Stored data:
--- START ---
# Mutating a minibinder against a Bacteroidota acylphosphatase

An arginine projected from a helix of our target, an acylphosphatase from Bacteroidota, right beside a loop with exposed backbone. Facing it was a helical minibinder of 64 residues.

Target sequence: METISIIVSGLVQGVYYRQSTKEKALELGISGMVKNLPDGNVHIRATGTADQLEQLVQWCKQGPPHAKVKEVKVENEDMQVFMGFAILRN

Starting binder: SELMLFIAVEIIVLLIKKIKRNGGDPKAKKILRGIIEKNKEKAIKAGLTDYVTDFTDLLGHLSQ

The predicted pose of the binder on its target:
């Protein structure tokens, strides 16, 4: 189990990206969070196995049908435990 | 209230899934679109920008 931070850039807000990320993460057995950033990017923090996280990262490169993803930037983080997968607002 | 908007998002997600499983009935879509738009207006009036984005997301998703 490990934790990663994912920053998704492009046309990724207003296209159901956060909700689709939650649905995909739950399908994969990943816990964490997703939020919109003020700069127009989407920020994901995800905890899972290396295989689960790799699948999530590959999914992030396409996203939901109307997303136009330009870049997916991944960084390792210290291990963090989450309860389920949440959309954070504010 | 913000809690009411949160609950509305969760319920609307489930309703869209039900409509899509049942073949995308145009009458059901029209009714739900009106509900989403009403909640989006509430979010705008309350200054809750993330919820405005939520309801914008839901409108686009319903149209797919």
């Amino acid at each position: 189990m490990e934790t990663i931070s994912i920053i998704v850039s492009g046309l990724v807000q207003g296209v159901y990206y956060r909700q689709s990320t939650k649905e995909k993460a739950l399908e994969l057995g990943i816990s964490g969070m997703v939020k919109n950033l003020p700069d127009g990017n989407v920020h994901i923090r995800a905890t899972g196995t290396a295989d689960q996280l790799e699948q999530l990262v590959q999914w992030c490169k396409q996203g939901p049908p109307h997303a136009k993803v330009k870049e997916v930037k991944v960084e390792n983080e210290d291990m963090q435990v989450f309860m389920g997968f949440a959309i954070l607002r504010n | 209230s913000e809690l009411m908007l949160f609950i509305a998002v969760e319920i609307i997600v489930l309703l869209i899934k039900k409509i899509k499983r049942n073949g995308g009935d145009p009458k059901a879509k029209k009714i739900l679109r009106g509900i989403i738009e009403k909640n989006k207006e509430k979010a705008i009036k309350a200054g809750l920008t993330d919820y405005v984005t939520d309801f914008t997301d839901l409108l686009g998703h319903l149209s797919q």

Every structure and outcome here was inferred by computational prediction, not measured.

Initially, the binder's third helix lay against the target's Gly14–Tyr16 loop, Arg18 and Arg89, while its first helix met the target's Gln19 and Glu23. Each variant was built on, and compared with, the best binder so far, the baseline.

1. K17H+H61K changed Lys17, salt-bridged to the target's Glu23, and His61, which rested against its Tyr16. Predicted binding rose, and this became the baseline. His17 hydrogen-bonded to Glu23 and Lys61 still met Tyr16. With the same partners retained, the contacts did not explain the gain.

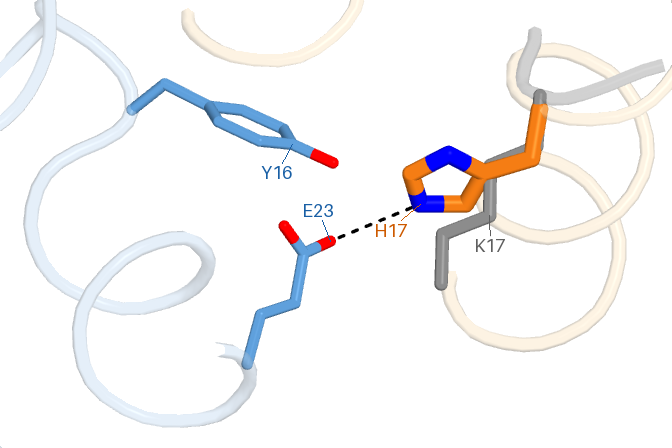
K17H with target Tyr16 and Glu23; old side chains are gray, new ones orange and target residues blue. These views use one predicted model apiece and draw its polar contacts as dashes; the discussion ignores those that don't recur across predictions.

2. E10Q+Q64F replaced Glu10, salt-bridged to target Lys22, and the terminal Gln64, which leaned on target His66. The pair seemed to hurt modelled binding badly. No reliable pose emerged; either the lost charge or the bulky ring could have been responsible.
--- END ---
Each line in the entries above that includes the string "Bacteroidota" should be extracted.

● ANSWER TO THIS EXERCISE
# Mutating a minibinder against a Bacteroidota acylphosphatase
An arginine projected from a helix of our target, an acylphosphatase from Bacteroidota, right beside a loop with exposed backbone. Facing it was a helical minibinder of 64 residues.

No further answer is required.